▸ **What to produce**
Given the material below, return only the lines starting at the line with "Step 12. Would" and ending at the line with "Prediction: affinity is expected to fall, so", exactly as they appear.

▸ **Input records**
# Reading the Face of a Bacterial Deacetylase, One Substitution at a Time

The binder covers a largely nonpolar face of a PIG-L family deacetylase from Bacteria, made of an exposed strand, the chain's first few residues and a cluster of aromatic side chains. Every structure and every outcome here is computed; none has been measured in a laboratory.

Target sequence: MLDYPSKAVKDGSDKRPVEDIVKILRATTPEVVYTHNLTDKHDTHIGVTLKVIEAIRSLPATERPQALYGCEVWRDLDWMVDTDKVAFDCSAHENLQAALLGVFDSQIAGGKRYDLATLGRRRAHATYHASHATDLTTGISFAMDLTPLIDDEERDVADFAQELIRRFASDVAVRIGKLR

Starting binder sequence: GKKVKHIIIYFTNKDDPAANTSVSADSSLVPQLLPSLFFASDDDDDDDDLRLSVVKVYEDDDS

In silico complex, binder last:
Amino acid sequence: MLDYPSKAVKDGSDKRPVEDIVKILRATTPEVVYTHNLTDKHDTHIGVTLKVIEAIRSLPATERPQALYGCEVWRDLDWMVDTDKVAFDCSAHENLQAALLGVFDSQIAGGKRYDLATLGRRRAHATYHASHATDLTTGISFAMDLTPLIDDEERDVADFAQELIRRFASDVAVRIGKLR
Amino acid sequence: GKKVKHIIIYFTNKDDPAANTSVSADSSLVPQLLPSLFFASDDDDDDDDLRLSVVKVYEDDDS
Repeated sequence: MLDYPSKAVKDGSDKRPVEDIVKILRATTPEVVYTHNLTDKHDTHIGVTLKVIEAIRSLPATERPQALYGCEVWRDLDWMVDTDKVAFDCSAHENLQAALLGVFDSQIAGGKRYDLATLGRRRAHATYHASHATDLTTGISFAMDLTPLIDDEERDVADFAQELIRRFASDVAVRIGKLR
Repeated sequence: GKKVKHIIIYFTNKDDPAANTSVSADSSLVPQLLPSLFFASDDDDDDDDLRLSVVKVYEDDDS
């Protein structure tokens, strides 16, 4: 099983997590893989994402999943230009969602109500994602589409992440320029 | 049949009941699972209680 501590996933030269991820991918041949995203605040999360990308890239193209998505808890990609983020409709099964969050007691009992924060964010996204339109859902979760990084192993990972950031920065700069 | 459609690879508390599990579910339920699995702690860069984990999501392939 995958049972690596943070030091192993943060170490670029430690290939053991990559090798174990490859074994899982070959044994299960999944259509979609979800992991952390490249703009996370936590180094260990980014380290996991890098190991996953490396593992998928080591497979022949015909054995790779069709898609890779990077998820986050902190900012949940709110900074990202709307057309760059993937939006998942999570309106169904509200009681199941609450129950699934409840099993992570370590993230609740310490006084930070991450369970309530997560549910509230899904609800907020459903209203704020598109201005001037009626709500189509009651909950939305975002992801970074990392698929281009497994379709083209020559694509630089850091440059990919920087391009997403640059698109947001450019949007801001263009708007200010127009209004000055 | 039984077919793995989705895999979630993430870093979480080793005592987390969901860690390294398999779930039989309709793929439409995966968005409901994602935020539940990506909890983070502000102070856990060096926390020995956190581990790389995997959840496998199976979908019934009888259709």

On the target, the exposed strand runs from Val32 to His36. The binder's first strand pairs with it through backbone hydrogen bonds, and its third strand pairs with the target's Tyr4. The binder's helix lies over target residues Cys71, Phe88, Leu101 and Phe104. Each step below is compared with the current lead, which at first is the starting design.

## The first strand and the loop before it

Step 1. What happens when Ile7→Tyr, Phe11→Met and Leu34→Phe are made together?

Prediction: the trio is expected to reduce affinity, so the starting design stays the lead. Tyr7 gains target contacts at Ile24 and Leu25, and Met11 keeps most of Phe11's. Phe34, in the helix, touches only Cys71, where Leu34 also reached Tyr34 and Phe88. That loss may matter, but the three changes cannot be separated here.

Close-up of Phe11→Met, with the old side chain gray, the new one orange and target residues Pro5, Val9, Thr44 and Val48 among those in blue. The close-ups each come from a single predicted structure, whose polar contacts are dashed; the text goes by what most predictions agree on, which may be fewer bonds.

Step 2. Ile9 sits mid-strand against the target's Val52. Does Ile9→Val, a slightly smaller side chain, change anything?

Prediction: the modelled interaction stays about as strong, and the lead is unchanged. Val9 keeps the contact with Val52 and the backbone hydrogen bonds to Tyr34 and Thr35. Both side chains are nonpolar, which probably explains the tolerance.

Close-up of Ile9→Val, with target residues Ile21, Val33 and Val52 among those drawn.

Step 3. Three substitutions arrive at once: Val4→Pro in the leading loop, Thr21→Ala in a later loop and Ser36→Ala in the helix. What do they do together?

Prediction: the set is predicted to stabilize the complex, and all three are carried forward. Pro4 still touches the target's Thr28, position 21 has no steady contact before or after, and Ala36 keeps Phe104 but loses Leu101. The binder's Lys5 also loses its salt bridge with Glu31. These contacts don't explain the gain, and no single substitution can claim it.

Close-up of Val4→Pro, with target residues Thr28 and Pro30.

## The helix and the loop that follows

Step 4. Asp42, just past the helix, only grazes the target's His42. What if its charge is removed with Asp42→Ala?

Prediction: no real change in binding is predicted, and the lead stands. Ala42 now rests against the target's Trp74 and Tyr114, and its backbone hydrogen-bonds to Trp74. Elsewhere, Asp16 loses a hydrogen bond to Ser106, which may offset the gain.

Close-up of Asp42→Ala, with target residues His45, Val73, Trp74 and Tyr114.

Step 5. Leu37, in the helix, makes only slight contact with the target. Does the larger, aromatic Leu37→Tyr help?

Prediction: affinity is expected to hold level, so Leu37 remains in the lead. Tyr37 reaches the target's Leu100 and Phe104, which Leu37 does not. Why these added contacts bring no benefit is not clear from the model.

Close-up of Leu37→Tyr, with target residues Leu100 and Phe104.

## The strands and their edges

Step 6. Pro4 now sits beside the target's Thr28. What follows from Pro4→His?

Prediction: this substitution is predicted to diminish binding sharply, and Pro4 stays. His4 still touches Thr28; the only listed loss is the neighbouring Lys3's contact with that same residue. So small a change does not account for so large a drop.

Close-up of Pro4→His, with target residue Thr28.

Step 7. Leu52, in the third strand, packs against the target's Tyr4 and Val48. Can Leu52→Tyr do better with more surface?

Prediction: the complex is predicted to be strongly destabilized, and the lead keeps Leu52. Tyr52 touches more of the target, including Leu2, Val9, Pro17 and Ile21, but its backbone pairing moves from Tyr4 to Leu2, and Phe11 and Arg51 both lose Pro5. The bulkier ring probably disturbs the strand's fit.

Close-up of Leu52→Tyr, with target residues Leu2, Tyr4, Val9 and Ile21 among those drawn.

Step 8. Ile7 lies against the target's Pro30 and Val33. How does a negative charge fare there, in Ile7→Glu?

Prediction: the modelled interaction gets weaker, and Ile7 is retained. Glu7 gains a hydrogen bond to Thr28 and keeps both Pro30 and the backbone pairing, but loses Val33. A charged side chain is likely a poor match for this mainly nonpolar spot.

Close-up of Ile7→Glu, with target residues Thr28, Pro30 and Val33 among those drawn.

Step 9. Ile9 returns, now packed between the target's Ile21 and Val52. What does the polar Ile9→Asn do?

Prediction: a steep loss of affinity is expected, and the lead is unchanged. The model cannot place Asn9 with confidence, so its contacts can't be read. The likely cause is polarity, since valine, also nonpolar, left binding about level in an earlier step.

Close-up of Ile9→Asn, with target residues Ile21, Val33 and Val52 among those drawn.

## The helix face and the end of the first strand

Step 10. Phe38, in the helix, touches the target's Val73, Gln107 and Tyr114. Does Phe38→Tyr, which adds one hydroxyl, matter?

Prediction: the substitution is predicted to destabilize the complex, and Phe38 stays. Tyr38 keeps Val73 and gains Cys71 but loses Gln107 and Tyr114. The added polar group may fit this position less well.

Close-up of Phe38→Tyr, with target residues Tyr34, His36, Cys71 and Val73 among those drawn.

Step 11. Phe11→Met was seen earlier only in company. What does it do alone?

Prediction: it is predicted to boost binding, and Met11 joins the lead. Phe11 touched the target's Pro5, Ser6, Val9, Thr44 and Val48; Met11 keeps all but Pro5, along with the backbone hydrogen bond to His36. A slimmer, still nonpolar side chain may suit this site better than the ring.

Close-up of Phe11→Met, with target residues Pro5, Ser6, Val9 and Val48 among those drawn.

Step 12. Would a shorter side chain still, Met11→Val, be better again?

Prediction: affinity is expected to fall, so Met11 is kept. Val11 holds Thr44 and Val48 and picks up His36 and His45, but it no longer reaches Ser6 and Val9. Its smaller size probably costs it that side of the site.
* * *
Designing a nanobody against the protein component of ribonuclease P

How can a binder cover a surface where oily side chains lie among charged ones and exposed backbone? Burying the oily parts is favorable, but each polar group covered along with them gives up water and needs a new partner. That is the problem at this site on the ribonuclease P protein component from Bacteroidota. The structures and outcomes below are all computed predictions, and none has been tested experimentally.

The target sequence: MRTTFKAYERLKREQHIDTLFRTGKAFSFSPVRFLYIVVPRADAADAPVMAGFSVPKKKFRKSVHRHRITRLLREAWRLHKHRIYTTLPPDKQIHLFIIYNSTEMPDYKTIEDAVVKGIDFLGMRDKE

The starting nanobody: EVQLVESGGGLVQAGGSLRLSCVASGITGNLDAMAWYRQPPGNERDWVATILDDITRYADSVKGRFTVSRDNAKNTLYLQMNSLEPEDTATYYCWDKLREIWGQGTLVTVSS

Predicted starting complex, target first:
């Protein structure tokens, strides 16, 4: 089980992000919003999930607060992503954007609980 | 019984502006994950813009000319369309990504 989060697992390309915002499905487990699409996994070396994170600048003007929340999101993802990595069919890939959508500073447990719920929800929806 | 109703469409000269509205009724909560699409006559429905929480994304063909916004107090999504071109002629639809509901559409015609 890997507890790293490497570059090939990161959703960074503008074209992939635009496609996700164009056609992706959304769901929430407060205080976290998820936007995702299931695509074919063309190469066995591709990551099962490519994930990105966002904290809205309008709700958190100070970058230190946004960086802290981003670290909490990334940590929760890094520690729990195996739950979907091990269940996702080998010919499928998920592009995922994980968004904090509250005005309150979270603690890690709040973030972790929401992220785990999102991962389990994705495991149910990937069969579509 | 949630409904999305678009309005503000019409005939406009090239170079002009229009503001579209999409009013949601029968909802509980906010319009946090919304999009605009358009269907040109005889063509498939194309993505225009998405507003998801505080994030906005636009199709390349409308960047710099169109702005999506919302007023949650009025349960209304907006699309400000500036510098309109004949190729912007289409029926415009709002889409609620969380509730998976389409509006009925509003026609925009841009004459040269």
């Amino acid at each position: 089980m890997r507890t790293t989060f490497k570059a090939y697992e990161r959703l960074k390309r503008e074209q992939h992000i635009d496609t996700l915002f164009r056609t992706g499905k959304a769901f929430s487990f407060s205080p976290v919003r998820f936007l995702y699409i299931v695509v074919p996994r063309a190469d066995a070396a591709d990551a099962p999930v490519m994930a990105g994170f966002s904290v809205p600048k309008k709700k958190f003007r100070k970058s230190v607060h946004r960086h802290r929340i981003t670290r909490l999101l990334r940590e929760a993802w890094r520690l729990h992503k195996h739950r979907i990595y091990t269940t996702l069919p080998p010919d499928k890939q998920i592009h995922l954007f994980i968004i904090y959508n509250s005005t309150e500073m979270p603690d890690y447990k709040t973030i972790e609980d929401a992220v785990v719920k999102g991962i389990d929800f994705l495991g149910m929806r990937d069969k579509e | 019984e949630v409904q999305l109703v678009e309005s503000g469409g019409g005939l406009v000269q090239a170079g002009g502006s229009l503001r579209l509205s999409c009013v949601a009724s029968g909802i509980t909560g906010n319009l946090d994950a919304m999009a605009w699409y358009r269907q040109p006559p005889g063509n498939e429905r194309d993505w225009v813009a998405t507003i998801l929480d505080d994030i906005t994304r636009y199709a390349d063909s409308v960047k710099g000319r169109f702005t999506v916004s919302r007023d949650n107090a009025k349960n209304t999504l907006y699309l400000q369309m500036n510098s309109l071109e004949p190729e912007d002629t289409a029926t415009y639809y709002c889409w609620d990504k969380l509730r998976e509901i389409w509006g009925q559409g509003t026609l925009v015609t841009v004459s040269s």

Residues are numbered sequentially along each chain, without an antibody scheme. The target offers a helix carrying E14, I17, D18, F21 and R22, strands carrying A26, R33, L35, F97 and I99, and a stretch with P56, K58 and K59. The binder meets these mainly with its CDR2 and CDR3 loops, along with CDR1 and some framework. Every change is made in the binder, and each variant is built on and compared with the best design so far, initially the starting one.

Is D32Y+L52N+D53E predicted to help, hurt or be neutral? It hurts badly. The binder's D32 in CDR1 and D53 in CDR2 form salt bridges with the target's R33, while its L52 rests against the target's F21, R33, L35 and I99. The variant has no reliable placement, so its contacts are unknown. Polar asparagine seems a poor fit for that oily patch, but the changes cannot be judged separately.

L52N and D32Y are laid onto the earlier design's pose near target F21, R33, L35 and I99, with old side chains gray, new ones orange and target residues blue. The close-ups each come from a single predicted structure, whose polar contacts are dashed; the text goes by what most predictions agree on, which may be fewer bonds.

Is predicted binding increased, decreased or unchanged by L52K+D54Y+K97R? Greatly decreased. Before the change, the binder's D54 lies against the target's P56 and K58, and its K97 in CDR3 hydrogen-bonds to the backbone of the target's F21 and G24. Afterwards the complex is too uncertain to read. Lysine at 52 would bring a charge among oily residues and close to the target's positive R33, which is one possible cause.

▸ **Solution for this task**
Step 12. Would a shorter side chain still, Met11→Val, be better again?

Prediction: affinity is expected to fall, so Met11 is kept. Val11 holds Thr44 and Val48 and picks up His36 and His45, but it no longer reaches Ser6 and Val9. Its smaller size probably costs it that side of the site.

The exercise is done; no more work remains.